ACTION ITEM >> Extract precisely the lines of the entries below, from the first line through the line containing "The chemical problem".

(Entries taken from a collection)

§

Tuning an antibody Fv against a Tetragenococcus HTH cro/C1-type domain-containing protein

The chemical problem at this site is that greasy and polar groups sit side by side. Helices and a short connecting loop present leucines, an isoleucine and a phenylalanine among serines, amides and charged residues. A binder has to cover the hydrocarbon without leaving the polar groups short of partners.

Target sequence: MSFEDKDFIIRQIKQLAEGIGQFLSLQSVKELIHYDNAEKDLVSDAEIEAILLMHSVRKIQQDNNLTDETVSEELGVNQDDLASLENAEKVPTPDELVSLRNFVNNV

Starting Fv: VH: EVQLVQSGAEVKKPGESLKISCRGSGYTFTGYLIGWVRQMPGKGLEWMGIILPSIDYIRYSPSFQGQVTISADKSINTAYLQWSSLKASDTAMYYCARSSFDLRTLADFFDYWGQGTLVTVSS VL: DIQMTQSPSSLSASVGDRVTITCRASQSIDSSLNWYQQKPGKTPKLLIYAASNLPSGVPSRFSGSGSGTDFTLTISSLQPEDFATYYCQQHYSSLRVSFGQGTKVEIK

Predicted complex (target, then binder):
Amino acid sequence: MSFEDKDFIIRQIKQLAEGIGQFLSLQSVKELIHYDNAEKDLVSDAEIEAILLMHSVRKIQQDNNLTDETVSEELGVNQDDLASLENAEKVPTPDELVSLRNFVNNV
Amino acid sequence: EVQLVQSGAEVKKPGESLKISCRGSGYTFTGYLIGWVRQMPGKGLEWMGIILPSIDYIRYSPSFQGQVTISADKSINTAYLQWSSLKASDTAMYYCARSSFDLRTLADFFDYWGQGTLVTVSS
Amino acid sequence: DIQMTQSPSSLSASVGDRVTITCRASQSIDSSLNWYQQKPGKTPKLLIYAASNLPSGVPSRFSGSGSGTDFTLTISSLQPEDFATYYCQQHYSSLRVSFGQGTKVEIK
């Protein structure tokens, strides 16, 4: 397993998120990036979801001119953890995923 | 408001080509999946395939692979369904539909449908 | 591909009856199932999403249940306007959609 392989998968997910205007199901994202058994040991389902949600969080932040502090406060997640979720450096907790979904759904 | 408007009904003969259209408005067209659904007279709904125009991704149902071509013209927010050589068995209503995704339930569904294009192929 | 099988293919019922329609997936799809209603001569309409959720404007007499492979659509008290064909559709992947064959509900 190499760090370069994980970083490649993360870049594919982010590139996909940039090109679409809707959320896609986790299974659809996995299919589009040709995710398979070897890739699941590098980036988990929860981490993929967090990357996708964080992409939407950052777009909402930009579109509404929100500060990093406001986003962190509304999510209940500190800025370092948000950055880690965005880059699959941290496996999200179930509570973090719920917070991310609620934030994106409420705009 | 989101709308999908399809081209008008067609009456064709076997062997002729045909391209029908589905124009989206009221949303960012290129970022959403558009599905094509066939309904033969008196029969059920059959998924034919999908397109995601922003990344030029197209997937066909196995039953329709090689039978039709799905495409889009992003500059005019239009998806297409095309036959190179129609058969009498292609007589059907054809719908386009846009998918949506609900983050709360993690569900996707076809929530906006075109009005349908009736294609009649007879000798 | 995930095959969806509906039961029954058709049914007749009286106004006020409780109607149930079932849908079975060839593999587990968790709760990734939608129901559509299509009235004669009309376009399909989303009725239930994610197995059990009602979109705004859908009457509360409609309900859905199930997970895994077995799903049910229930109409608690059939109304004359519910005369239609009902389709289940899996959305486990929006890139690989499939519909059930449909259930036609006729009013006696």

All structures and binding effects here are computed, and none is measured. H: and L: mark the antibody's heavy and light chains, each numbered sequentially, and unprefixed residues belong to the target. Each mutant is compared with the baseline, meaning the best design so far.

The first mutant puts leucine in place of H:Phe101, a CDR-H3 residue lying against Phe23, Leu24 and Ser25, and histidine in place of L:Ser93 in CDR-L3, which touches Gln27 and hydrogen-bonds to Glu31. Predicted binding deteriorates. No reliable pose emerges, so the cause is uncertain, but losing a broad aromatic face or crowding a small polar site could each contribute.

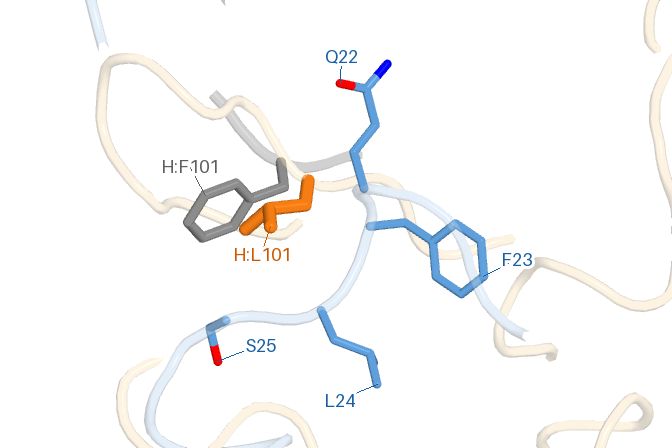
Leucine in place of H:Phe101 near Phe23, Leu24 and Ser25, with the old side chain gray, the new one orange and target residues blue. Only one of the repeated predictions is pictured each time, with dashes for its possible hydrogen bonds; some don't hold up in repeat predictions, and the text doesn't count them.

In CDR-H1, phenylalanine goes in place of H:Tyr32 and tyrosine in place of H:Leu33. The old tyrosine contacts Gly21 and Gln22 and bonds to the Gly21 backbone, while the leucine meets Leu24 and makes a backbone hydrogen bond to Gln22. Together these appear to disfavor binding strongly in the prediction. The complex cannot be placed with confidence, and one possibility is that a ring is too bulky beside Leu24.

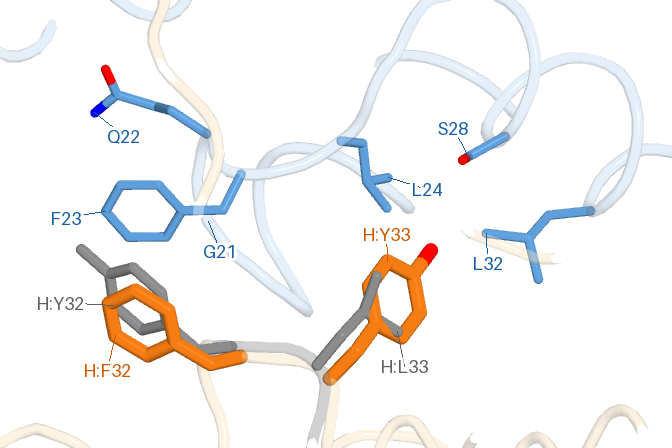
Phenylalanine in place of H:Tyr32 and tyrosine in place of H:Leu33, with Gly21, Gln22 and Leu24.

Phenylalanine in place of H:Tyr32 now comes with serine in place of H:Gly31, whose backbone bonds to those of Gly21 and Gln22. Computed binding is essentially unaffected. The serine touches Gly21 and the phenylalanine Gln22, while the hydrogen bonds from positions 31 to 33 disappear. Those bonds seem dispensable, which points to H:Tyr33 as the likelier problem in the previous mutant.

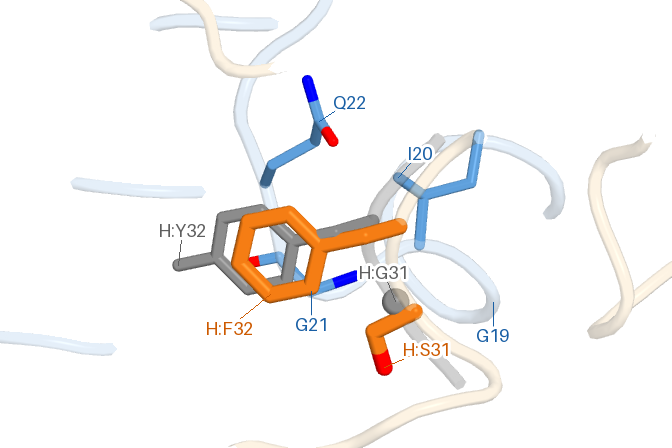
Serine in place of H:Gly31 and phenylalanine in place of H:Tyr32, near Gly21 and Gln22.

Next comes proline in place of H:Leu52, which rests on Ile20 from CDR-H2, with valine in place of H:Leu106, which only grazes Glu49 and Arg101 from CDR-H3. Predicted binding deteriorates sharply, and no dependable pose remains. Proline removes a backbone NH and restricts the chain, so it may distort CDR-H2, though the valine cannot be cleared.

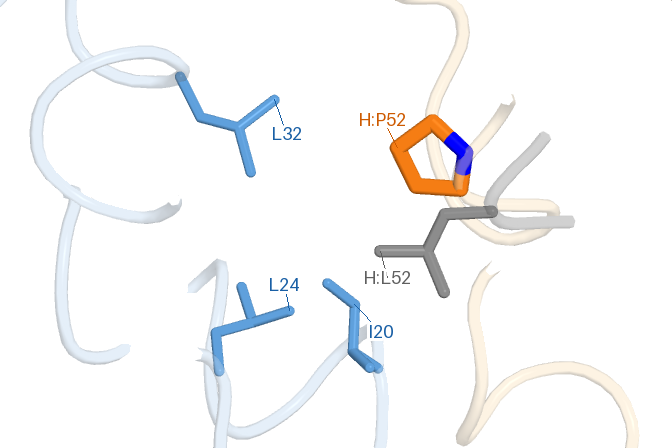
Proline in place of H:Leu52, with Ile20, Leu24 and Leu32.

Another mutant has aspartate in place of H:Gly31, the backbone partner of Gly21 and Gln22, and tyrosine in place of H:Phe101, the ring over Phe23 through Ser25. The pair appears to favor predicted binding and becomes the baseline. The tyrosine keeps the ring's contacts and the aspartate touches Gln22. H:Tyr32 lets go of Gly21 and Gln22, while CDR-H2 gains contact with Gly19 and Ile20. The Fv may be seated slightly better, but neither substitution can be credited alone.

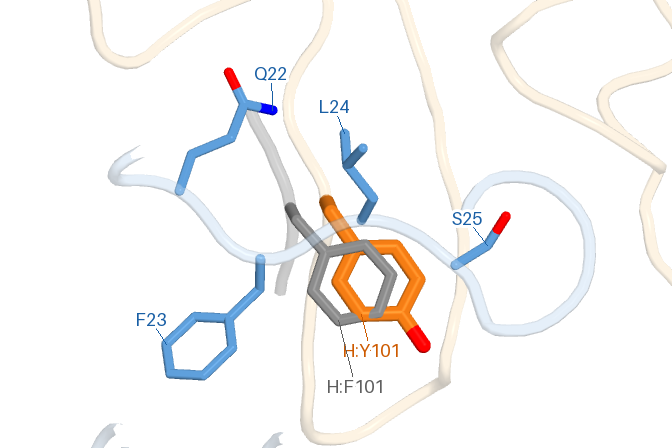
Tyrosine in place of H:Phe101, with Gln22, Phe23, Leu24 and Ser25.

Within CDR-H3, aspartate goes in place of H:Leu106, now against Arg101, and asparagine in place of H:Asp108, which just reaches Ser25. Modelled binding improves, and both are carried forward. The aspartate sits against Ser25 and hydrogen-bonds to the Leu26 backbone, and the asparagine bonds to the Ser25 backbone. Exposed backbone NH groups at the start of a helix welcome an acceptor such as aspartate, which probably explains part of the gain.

§

RESPONSE >>
Tuning an antibody Fv against a Tetragenococcus HTH cro/C1-type domain-containing protein

The chemical problem at this site is that greasy and polar groups sit side by side. Helices and a short connecting loop present leucines, an isoleucine and a phenylalanine among serines, amides and charged residues. A binder has to cover the hydrocarbon without leaving the polar groups short of partners.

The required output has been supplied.